> What the task requires: All of the data should be given again word for word, though the images are to be left out.

> Provided data:

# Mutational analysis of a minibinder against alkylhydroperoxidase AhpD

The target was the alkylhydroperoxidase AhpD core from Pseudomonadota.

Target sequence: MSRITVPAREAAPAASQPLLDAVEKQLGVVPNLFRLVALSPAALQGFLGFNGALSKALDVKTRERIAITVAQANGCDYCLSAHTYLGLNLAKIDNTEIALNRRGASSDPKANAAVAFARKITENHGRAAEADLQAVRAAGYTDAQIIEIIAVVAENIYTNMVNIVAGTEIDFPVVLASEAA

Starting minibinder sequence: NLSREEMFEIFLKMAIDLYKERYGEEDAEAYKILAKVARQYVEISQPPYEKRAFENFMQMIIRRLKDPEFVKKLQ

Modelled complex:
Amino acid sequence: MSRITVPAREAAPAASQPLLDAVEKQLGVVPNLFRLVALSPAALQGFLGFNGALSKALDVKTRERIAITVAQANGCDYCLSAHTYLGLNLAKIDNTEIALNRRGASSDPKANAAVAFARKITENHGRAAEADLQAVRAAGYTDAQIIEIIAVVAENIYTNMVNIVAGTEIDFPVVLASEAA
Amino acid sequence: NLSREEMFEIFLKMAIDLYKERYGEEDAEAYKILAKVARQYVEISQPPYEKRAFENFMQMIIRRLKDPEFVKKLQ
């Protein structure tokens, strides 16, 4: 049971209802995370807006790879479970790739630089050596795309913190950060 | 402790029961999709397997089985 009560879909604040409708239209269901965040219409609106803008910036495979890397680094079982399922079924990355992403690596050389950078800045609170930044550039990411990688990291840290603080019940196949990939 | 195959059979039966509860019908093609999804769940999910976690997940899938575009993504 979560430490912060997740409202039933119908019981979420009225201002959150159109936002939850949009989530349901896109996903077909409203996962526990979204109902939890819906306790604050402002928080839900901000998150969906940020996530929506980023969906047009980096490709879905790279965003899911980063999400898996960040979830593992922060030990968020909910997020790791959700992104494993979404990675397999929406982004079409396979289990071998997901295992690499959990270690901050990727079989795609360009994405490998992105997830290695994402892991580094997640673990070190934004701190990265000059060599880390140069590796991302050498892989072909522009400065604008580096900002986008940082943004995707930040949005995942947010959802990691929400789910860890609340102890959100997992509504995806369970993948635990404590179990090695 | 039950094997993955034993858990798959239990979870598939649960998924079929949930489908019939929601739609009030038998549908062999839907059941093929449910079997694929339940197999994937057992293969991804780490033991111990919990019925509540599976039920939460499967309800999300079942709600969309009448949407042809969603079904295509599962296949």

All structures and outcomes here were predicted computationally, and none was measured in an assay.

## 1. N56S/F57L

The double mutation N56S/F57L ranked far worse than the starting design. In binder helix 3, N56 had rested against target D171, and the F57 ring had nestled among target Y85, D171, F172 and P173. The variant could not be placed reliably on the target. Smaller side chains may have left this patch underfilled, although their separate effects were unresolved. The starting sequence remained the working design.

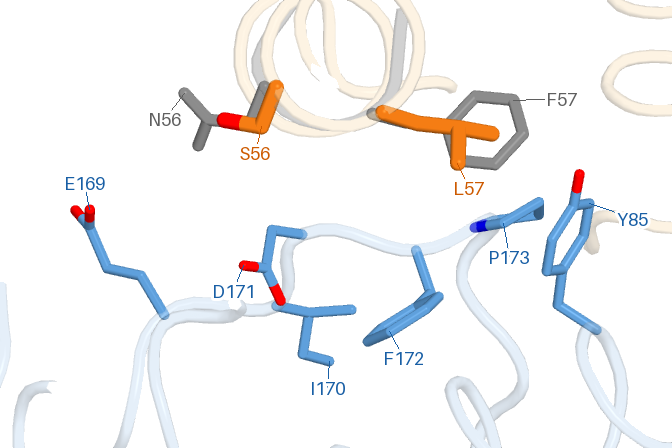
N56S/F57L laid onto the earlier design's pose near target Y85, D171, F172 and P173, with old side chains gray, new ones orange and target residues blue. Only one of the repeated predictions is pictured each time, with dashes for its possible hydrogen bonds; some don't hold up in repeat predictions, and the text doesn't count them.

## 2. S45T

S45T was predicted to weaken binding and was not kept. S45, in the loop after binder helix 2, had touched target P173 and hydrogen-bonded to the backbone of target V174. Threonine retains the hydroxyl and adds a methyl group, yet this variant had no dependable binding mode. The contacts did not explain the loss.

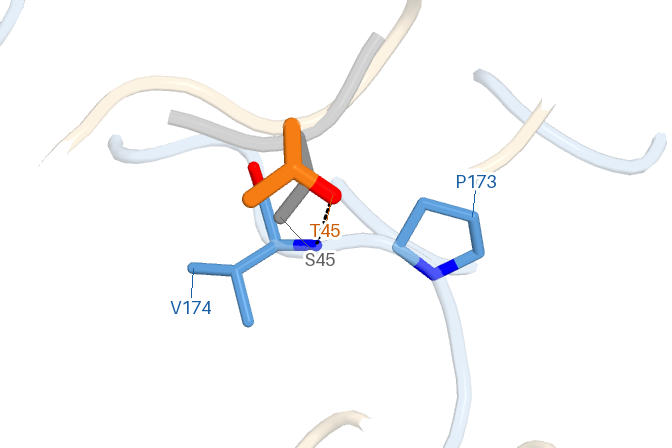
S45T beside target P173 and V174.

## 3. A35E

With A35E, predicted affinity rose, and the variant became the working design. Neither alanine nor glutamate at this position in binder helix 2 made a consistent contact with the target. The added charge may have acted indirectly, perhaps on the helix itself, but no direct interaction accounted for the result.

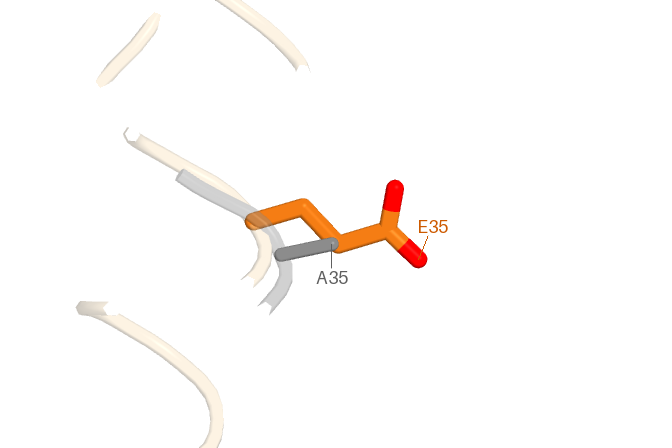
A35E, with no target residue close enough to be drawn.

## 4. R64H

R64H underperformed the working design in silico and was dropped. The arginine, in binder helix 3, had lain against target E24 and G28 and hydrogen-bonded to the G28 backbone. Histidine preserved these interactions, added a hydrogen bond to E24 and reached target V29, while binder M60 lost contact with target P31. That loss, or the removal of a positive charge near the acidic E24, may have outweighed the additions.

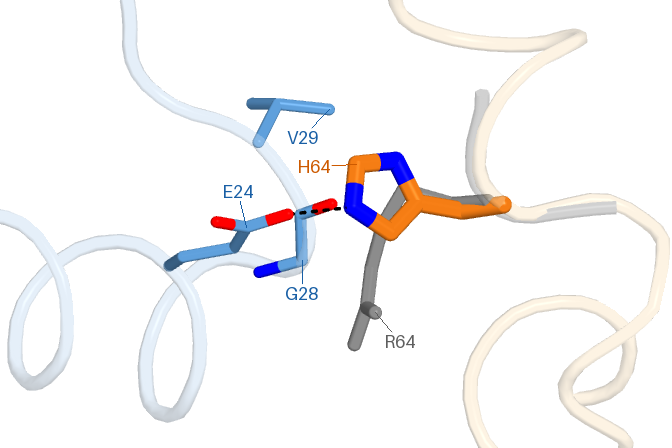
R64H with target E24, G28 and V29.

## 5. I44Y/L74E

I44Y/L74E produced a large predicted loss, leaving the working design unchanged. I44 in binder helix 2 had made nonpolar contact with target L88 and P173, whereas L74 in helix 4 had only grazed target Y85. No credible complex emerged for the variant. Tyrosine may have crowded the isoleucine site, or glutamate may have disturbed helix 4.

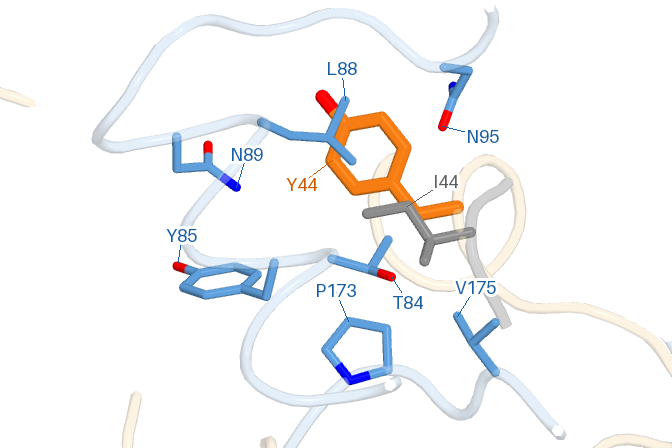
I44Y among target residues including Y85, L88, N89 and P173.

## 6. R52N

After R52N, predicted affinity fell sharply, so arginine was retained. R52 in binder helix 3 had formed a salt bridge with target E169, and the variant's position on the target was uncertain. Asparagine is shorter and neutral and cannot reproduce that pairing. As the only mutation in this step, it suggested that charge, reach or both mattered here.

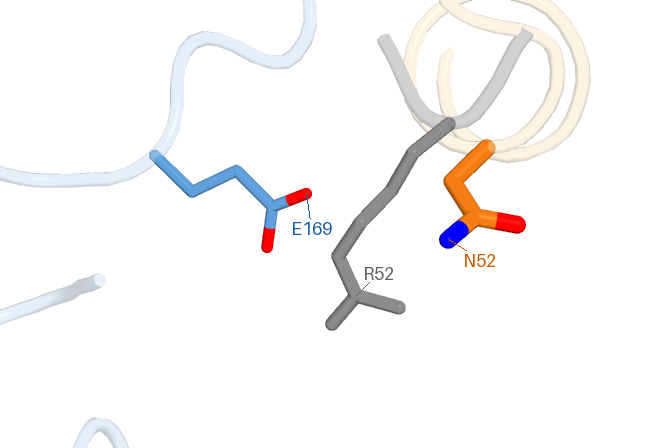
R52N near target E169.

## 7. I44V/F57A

> Response to this exercise:
# Mutational analysis of a minibinder against alkylhydroperoxidase AhpD

The target was the alkylhydroperoxidase AhpD core from Pseudomonadota.

Target sequence: MSRITVPAREAAPAASQPLLDAVEKQLGVVPNLFRLVALSPAALQGFLGFNGALSKALDVKTRERIAITVAQANGCDYCLSAHTYLGLNLAKIDNTEIALNRRGASSDPKANAAVAFARKITENHGRAAEADLQAVRAAGYTDAQIIEIIAVVAENIYTNMVNIVAGTEIDFPVVLASEAA

Starting minibinder sequence: NLSREEMFEIFLKMAIDLYKERYGEEDAEAYKILAKVARQYVEISQPPYEKRAFENFMQMIIRRLKDPEFVKKLQ

Modelled complex:
Amino acid sequence: MSRITVPAREAAPAASQPLLDAVEKQLGVVPNLFRLVALSPAALQGFLGFNGALSKALDVKTRERIAITVAQANGCDYCLSAHTYLGLNLAKIDNTEIALNRRGASSDPKANAAVAFARKITENHGRAAEADLQAVRAAGYTDAQIIEIIAVVAENIYTNMVNIVAGTEIDFPVVLASEAA
Amino acid sequence: NLSREEMFEIFLKMAIDLYKERYGEEDAEAYKILAKVARQYVEISQPPYEKRAFENFMQMIIRRLKDPEFVKKLQ
């Protein structure tokens, strides 16, 4: 049971209802995370807006790879479970790739630089050596795309913190950060 | 402790029961999709397997089985 009560879909604040409708239209269901965040219409609106803008910036495979890397680094079982399922079924990355992403690596050389950078800045609170930044550039990411990688990291840290603080019940196949990939 | 195959059979039966509860019908093609999804769940999910976690997940899938575009993504 979560430490912060997740409202039933119908019981979420009225201002959150159109936002939850949009989530349901896109996903077909409203996962526990979204109902939890819906306790604050402002928080839900901000998150969906940020996530929506980023969906047009980096490709879905790279965003899911980063999400898996960040979830593992922060030990968020909910997020790791959700992104494993979404990675397999929406982004079409396979289990071998997901295992690499959990270690901050990727079989795609360009994405490998992105997830290695994402892991580094997640673990070190934004701190990265000059060599880390140069590796991302050498892989072909522009400065604008580096900002986008940082943004995707930040949005995942947010959802990691929400789910860890609340102890959100997992509504995806369970993948635990404590179990090695 | 039950094997993955034993858990798959239990979870598939649960998924079929949930489908019939929601739609009030038998549908062999839907059941093929449910079997694929339940197999994937057992293969991804780490033991111990919990019925509540599976039920939460499967309800999300079942709600969309009448949407042809969603079904295509599962296949």

All structures and outcomes here were predicted computationally, and none was measured in an assay.

## 1. N56S/F57L

The double mutation N56S/F57L ranked far worse than the starting design. In binder helix 3, N56 had rested against target D171, and the F57 ring had nestled among target Y85, D171, F172 and P173. The variant could not be placed reliably on the target. Smaller side chains may have left this patch underfilled, although their separate effects were unresolved. The starting sequence remained the working design.

N56S/F57L laid onto the earlier design's pose near target Y85, D171, F172 and P173, with old side chains gray, new ones orange and target residues blue. Only one of the repeated predictions is pictured each time, with dashes for its possible hydrogen bonds; some don't hold up in repeat predictions, and the text doesn't count them.

## 2. S45T

S45T was predicted to weaken binding and was not kept. S45, in the loop after binder helix 2, had touched target P173 and hydrogen-bonded to the backbone of target V174. Threonine retains the hydroxyl and adds a methyl group, yet this variant had no dependable binding mode. The contacts did not explain the loss.

S45T beside target P173 and V174.

## 3. A35E

With A35E, predicted affinity rose, and the variant became the working design. Neither alanine nor glutamate at this position in binder helix 2 made a consistent contact with the target. The added charge may have acted indirectly, perhaps on the helix itself, but no direct interaction accounted for the result.

A35E, with no target residue close enough to be drawn.

## 4. R64H

R64H underperformed the working design in silico and was dropped. The arginine, in binder helix 3, had lain against target E24 and G28 and hydrogen-bonded to the G28 backbone. Histidine preserved these interactions, added a hydrogen bond to E24 and reached target V29, while binder M60 lost contact with target P31. That loss, or the removal of a positive charge near the acidic E24, may have outweighed the additions.

R64H with target E24, G28 and V29.

## 5. I44Y/L74E

I44Y/L74E produced a large predicted loss, leaving the working design unchanged. I44 in binder helix 2 had made nonpolar contact with target L88 and P173, whereas L74 in helix 4 had only grazed target Y85. No credible complex emerged for the variant. Tyrosine may have crowded the isoleucine site, or glutamate may have disturbed helix 4.

I44Y among target residues including Y85, L88, N89 and P173.

## 6. R52N

After R52N, predicted affinity fell sharply, so arginine was retained. R52 in binder helix 3 had formed a salt bridge with target E169, and the variant's position on the target was uncertain. Asparagine is shorter and neutral and cannot reproduce that pairing. As the only mutation in this step, it suggested that charge, reach or both mattered here.

R52N near target E169.

## 7. I44V/F57A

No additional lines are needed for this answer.